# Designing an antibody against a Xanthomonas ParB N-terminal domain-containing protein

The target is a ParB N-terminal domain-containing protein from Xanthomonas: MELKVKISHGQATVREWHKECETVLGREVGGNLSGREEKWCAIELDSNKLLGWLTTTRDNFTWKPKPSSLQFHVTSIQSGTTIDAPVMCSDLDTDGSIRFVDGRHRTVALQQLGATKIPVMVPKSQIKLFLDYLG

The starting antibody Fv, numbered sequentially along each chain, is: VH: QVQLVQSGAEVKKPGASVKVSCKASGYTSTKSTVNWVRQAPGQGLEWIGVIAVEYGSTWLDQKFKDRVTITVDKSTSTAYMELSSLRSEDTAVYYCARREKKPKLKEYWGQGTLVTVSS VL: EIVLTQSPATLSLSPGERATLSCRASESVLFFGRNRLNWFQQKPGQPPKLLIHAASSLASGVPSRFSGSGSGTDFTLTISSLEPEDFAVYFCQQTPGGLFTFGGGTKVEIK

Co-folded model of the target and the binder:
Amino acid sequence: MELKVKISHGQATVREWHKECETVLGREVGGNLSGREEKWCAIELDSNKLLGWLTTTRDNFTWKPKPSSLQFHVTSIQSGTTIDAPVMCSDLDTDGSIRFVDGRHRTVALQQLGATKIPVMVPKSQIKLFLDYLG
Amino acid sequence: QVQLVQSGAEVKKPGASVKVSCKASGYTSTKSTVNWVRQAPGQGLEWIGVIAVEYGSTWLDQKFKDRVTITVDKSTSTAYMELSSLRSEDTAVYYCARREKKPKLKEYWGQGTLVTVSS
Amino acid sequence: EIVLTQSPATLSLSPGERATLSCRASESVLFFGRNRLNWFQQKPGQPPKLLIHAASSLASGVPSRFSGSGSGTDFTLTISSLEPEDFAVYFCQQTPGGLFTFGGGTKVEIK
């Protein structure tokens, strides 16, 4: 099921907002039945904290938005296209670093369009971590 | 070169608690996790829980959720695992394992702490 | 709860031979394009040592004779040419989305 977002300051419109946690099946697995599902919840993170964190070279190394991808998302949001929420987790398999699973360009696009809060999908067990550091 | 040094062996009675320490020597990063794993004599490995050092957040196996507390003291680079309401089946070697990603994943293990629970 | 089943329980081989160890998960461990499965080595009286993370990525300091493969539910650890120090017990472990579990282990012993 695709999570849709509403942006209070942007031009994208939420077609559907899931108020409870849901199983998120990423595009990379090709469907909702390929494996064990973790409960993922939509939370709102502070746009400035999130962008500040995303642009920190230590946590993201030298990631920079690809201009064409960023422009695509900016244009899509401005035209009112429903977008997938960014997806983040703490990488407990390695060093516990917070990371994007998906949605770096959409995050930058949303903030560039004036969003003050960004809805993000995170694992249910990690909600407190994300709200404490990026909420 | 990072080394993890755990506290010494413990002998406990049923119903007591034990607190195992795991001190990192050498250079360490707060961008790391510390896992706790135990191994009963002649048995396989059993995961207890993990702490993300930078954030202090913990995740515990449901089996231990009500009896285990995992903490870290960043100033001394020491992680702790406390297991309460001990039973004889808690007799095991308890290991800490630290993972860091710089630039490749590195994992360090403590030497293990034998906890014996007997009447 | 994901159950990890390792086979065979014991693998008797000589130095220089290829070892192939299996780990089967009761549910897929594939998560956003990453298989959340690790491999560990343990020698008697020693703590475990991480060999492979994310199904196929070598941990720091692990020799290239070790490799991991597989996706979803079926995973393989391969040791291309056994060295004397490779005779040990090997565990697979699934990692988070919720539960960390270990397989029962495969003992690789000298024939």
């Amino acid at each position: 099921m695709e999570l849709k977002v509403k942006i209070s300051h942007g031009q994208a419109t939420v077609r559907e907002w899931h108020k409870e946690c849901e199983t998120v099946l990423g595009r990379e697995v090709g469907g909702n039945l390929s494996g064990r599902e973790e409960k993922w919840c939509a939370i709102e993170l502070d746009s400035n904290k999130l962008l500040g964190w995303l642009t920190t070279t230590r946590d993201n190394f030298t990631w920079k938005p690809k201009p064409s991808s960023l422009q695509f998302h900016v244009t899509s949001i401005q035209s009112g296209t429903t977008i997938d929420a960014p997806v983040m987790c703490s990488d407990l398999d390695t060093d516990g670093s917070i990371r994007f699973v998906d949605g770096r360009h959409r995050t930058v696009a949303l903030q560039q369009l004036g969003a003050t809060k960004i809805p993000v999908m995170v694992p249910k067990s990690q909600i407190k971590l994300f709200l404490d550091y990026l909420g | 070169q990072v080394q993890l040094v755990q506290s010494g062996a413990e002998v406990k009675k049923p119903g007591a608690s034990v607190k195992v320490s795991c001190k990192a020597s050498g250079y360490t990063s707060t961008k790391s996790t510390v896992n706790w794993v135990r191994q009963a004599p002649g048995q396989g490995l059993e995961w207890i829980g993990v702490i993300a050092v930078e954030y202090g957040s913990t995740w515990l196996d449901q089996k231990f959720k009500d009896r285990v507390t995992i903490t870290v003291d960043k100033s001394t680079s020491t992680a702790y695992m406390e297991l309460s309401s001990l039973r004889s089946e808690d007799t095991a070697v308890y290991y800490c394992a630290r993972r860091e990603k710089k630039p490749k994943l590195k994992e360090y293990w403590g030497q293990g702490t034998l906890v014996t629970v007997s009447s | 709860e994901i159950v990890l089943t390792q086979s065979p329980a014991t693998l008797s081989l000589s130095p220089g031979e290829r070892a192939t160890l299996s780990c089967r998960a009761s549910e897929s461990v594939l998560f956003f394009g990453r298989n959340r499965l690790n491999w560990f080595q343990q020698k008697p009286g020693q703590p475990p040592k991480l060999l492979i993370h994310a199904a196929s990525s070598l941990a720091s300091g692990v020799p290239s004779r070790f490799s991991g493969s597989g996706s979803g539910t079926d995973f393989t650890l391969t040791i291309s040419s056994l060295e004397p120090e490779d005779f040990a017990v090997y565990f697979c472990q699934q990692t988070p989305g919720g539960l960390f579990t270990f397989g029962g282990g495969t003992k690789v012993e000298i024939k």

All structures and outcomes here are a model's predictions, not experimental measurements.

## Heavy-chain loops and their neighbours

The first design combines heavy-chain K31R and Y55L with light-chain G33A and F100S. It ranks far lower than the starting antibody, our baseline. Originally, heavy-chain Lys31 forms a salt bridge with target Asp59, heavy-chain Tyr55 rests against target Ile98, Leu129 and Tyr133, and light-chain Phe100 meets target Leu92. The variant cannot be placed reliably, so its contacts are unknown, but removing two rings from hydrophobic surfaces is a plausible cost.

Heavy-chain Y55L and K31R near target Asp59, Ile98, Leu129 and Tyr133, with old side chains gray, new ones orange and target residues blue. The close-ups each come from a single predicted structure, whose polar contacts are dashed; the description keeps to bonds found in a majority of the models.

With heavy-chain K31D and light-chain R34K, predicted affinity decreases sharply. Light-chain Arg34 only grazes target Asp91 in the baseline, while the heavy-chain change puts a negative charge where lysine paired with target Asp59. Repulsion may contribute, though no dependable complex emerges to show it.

■ **ABOUT THIS TASK**
An exact copy of the listing is what's needed here.

■ **RESULT**
# Designing an antibody against a Xanthomonas ParB N-terminal domain-containing protein

The target is a ParB N-terminal domain-containing protein from Xanthomonas: MELKVKISHGQATVREWHKECETVLGREVGGNLSGREEKWCAIELDSNKLLGWLTTTRDNFTWKPKPSSLQFHVTSIQSGTTIDAPVMCSDLDTDGSIRFVDGRHRTVALQQLGATKIPVMVPKSQIKLFLDYLG

The starting antibody Fv, numbered sequentially along each chain, is: VH: QVQLVQSGAEVKKPGASVKVSCKASGYTSTKSTVNWVRQAPGQGLEWIGVIAVEYGSTWLDQKFKDRVTITVDKSTSTAYMELSSLRSEDTAVYYCARREKKPKLKEYWGQGTLVTVSS VL: EIVLTQSPATLSLSPGERATLSCRASESVLFFGRNRLNWFQQKPGQPPKLLIHAASSLASGVPSRFSGSGSGTDFTLTISSLEPEDFAVYFCQQTPGGLFTFGGGTKVEIK

Co-folded model of the target and the binder:
Amino acid sequence: MELKVKISHGQATVREWHKECETVLGREVGGNLSGREEKWCAIELDSNKLLGWLTTTRDNFTWKPKPSSLQFHVTSIQSGTTIDAPVMCSDLDTDGSIRFVDGRHRTVALQQLGATKIPVMVPKSQIKLFLDYLG
Amino acid sequence: QVQLVQSGAEVKKPGASVKVSCKASGYTSTKSTVNWVRQAPGQGLEWIGVIAVEYGSTWLDQKFKDRVTITVDKSTSTAYMELSSLRSEDTAVYYCARREKKPKLKEYWGQGTLVTVSS
Amino acid sequence: EIVLTQSPATLSLSPGERATLSCRASESVLFFGRNRLNWFQQKPGQPPKLLIHAASSLASGVPSRFSGSGSGTDFTLTISSLEPEDFAVYFCQQTPGGLFTFGGGTKVEIK
């Protein structure tokens, strides 16, 4: 099921907002039945904290938005296209670093369009971590 | 070169608690996790829980959720695992394992702490 | 709860031979394009040592004779040419989305 977002300051419109946690099946697995599902919840993170964190070279190394991808998302949001929420987790398999699973360009696009809060999908067990550091 | 040094062996009675320490020597990063794993004599490995050092957040196996507390003291680079309401089946070697990603994943293990629970 | 089943329980081989160890998960461990499965080595009286993370990525300091493969539910650890120090017990472990579990282990012993 695709999570849709509403942006209070942007031009994208939420077609559907899931108020409870849901199983998120990423595009990379090709469907909702390929494996064990973790409960993922939509939370709102502070746009400035999130962008500040995303642009920190230590946590993201030298990631920079690809201009064409960023422009695509900016244009899509401005035209009112429903977008997938960014997806983040703490990488407990390695060093516990917070990371994007998906949605770096959409995050930058949303903030560039004036969003003050960004809805993000995170694992249910990690909600407190994300709200404490990026909420 | 990072080394993890755990506290010494413990002998406990049923119903007591034990607190195992795991001190990192050498250079360490707060961008790391510390896992706790135990191994009963002649048995396989059993995961207890993990702490993300930078954030202090913990995740515990449901089996231990009500009896285990995992903490870290960043100033001394020491992680702790406390297991309460001990039973004889808690007799095991308890290991800490630290993972860091710089630039490749590195994992360090403590030497293990034998906890014996007997009447 | 994901159950990890390792086979065979014991693998008797000589130095220089290829070892192939299996780990089967009761549910897929594939998560956003990453298989959340690790491999560990343990020698008697020693703590475990991480060999492979994310199904196929070598941990720091692990020799290239070790490799991991597989996706979803079926995973393989391969040791291309056994060295004397490779005779040990090997565990697979699934990692988070919720539960960390270990397989029962495969003992690789000298024939």
């Amino acid at each position: 099921m695709e999570l849709k977002v509403k942006i209070s300051h942007g031009q994208a419109t939420v077609r559907e907002w899931h108020k409870e946690c849901e199983t998120v099946l990423g595009r990379e697995v090709g469907g909702n039945l390929s494996g064990r599902e973790e409960k993922w919840c939509a939370i709102e993170l502070d746009s400035n904290k999130l962008l500040g964190w995303l642009t920190t070279t230590r946590d993201n190394f030298t990631w920079k938005p690809k201009p064409s991808s960023l422009q695509f998302h900016v244009t899509s949001i401005q035209s009112g296209t429903t977008i997938d929420a960014p997806v983040m987790c703490s990488d407990l398999d390695t060093d516990g670093s917070i990371r994007f699973v998906d949605g770096r360009h959409r995050t930058v696009a949303l903030q560039q369009l004036g969003a003050t809060k960004i809805p993000v999908m995170v694992p249910k067990s990690q909600i407190k971590l994300f709200l404490d550091y990026l909420g | 070169q990072v080394q993890l040094v755990q506290s010494g062996a413990e002998v406990k009675k049923p119903g007591a608690s034990v607190k195992v320490s795991c001190k990192a020597s050498g250079y360490t990063s707060t961008k790391s996790t510390v896992n706790w794993v135990r191994q009963a004599p002649g048995q396989g490995l059993e995961w207890i829980g993990v702490i993300a050092v930078e954030y202090g957040s913990t995740w515990l196996d449901q089996k231990f959720k009500d009896r285990v507390t995992i903490t870290v003291d960043k100033s001394t680079s020491t992680a702790y695992m406390e297991l309460s309401s001990l039973r004889s089946e808690d007799t095991a070697v308890y290991y800490c394992a630290r993972r860091e990603k710089k630039p490749k994943l590195k994992e360090y293990w403590g030497q293990g702490t034998l906890v014996t629970v007997s009447s | 709860e994901i159950v990890l089943t390792q086979s065979p329980a014991t693998l008797s081989l000589s130095p220089g031979e290829r070892a192939t160890l299996s780990c089967r998960a009761s549910e897929s461990v594939l998560f956003f394009g990453r298989n959340r499965l690790n491999w560990f080595q343990q020698k008697p009286g020693q703590p475990p040592k991480l060999l492979i993370h994310a199904a196929s990525s070598l941990a720091s300091g692990v020799p290239s004779r070790f490799s991991g493969s597989g996706s979803g539910t079926d995973f393989t650890l391969t040791i291309s040419s056994l060295e004397p120090e490779d005779f040990a017990v090997y565990f697979c472990q699934q990692t988070p989305g919720g539960l960390f579990t270990f397989g029962g282990g495969t003992k690789v012993e000298i024939k």

All structures and outcomes here are a model's predictions, not experimental measurements.

## Heavy-chain loops and their neighbours

The first design combines heavy-chain K31R and Y55L with light-chain G33A and F100S. It ranks far lower than the starting antibody, our baseline. Originally, heavy-chain Lys31 forms a salt bridge with target Asp59, heavy-chain Tyr55 rests against target Ile98, Leu129 and Tyr133, and light-chain Phe100 meets target Leu92. The variant cannot be placed reliably, so its contacts are unknown, but removing two rings from hydrophobic surfaces is a plausible cost.

Heavy-chain Y55L and K31R near target Asp59, Ile98, Leu129 and Tyr133, with old side chains gray, new ones orange and target residues blue. The close-ups each come from a single predicted structure, whose polar contacts are dashed; the description keeps to bonds found in a majority of the models.

With heavy-chain K31D and light-chain R34K, predicted affinity decreases sharply. Light-chain Arg34 only grazes target Asp91 in the baseline, while the heavy-chain change puts a negative charge where lysine paired with target Asp59. Repulsion may contribute, though no dependable complex emerges to show it.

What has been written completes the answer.